In 50 words: The top companies in the solar industry in the US in 2026 split across four layers: module manufacturing (First Solar, Qcells, Silfab), residential installation (Sunrun, Sunnova, Freedom Forever), utility-scale development (NextEra, Invenergy, AES, Lightsource bp), and inverters (Enphase, SolarEdge). This guide ranks the top US solar companies in each layer with 2026 share, footprint, and what makes them win.

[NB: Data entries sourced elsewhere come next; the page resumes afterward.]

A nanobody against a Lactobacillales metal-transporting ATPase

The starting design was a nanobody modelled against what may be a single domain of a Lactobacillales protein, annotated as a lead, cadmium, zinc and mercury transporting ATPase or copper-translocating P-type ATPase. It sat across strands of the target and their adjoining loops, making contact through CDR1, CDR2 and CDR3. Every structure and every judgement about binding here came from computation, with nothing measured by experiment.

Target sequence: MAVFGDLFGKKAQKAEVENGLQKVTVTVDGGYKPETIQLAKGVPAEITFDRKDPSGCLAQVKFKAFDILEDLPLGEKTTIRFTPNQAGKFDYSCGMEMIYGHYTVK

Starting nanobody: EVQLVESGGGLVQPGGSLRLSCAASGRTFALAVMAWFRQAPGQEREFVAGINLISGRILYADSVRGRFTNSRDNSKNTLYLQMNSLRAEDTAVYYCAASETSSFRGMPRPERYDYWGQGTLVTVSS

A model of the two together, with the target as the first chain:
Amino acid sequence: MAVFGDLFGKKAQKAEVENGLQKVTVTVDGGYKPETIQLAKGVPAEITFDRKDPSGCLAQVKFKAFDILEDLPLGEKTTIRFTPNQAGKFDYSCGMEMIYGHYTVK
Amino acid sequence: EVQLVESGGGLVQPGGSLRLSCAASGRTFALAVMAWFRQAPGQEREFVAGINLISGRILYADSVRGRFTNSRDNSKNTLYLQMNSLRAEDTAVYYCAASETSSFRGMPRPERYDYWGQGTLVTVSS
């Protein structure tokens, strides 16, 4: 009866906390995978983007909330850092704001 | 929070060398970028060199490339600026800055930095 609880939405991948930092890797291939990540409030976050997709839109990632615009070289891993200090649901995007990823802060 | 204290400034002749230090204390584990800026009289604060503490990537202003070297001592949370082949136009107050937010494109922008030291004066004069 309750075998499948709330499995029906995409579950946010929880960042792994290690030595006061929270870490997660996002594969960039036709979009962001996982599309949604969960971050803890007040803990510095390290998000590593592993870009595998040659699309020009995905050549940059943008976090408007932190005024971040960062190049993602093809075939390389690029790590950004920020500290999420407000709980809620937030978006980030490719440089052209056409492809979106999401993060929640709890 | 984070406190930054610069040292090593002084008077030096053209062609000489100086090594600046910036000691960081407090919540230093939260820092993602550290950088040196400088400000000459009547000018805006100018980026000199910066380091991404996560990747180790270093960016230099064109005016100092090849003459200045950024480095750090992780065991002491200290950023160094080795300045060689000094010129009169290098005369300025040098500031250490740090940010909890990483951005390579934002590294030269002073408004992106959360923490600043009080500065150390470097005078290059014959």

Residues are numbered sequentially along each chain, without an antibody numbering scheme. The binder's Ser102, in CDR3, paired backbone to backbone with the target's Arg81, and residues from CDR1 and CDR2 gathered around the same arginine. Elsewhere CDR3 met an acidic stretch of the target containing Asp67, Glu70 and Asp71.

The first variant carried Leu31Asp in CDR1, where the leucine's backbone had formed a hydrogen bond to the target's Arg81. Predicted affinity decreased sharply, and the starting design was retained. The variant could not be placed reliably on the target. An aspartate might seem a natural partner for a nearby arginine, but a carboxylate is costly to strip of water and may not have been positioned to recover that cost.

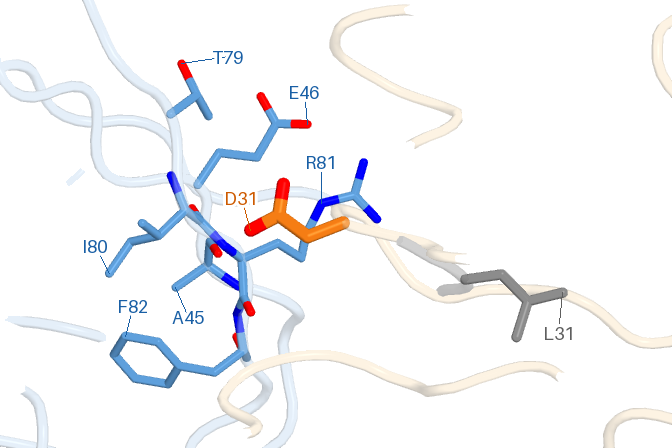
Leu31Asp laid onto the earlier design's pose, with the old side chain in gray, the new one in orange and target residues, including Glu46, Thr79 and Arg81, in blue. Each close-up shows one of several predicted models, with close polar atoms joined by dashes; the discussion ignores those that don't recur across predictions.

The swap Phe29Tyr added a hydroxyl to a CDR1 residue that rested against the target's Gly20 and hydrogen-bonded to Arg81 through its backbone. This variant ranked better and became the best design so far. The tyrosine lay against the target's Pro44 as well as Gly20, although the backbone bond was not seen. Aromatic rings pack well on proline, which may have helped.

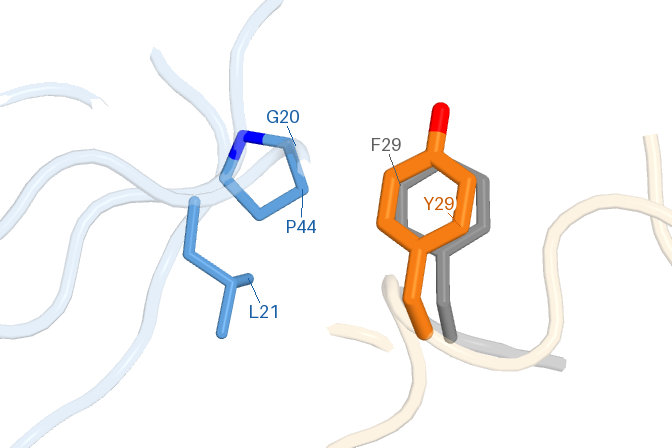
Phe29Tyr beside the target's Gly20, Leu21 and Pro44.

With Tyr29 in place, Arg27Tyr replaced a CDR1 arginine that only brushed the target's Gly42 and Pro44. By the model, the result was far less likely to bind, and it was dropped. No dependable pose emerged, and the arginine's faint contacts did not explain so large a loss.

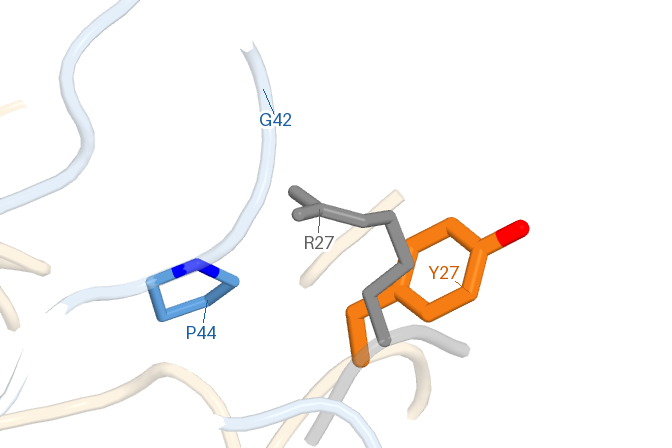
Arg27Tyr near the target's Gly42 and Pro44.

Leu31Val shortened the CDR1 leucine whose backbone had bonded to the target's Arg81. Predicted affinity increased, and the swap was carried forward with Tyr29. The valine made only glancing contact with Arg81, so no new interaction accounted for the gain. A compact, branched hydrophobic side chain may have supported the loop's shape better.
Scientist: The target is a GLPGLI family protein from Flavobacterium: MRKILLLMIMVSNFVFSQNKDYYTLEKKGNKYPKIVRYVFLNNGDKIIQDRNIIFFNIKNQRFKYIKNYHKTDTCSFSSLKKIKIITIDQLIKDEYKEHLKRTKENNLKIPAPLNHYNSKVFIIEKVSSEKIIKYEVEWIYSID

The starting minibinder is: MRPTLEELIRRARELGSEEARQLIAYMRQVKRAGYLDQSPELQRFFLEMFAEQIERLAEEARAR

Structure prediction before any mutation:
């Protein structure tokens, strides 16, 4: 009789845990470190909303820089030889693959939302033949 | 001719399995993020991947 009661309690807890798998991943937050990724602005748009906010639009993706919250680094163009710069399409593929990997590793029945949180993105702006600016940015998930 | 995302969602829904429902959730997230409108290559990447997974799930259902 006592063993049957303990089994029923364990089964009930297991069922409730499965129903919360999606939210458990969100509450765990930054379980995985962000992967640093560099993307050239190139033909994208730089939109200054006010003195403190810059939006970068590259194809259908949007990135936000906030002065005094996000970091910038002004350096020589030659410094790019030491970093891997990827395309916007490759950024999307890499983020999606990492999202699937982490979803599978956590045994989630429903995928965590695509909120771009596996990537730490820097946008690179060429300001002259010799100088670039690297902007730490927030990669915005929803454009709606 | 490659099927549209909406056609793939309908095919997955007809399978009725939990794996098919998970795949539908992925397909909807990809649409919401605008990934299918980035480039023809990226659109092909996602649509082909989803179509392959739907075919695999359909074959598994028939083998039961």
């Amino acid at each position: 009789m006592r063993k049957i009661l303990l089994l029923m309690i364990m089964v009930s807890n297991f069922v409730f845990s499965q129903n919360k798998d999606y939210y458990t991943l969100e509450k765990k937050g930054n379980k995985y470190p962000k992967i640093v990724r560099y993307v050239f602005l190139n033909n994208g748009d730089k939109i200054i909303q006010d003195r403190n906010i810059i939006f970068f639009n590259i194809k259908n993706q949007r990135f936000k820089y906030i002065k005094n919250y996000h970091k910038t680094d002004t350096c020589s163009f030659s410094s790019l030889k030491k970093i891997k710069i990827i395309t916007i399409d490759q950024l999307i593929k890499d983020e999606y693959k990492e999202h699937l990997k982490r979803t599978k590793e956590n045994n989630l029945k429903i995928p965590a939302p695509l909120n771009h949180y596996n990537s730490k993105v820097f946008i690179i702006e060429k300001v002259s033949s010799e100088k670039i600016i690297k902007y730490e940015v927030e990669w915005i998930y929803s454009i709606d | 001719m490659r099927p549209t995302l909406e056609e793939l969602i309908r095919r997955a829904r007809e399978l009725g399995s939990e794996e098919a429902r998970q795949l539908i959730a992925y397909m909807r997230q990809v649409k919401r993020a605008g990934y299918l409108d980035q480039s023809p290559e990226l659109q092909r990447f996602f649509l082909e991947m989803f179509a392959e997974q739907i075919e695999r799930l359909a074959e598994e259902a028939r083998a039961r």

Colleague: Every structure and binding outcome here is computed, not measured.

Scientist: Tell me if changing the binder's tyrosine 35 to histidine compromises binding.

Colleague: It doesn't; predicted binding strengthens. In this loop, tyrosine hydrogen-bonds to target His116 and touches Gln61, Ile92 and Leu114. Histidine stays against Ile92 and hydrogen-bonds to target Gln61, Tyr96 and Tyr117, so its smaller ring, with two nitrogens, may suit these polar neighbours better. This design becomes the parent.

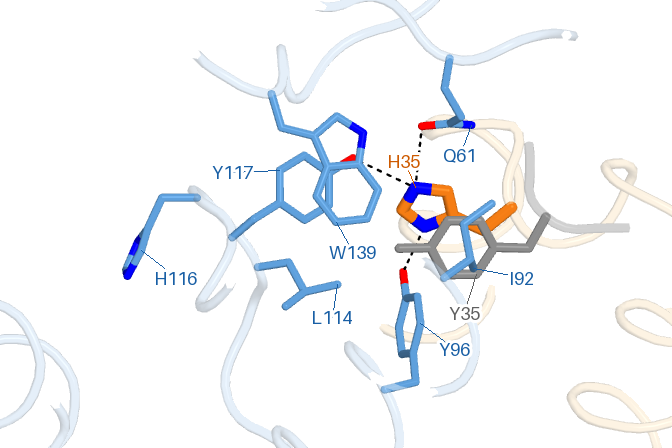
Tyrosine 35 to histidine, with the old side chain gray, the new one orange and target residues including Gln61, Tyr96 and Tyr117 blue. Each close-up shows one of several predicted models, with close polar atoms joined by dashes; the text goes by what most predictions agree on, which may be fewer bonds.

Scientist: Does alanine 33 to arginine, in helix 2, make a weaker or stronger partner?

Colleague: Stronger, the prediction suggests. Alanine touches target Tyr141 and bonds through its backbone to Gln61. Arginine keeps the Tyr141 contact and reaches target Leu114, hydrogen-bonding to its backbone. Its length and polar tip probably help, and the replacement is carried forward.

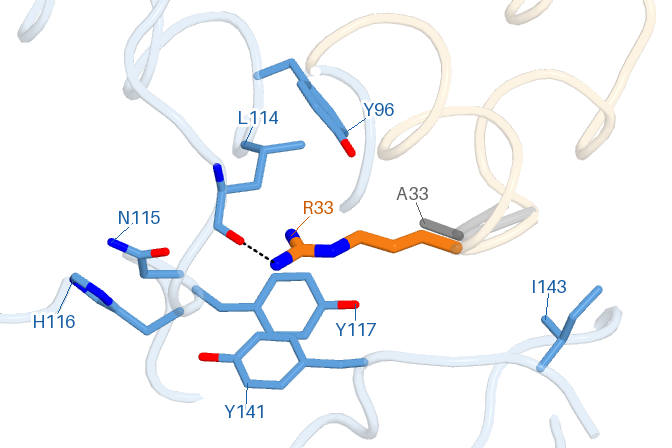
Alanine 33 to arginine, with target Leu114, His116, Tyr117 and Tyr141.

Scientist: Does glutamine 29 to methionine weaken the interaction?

Asking "who are the top companies in the solar industry in the US" is really asking four separate questions, because the US solar value chain has four largely disconnected leaderboards. The top US solar company on the module side has almost no overlap with the top installer. The top utility-scale developer doesn't sell into the residential channel. This guide ranks the top solar companies in the US by each layer, with 2026 market position, footprint, and the IRA-era trajectory that determines who's gaining vs. losing share.
Table of contents
- The four layers of the US solar value chain
- Top US solar module manufacturers
- Top US residential solar installers
- Top US utility-scale solar developers
- Top US solar inverter and equipment suppliers
- Top US solar financiers and tax-credit market players
- Who's gaining share, who's losing, who's at risk
- How the IRA reshaped the top US solar company landscape
- Frequently asked questions
1. The four layers of the US solar value chain
When someone says "top solar company in the US," they usually mean one of these:
| Layer | What they do | Who buys from them | |---|---|---| | Module manufacturers | Make the photovoltaic panels | Installers, developers, distributors | | Residential installers | Sell + install residential systems | Homeowners | | Utility-scale developers | Originate, build, own large solar farms | Utilities, corporates (PPA), tax-equity investors | | Inverter / equipment OEMs | Power electronics, racking, BESS | Installers, EPCs, developers |
Plus a fifth invisible layer — financing, tax-equity, transferability buyers — that has become structurally important after the IRA. We cover all of them below.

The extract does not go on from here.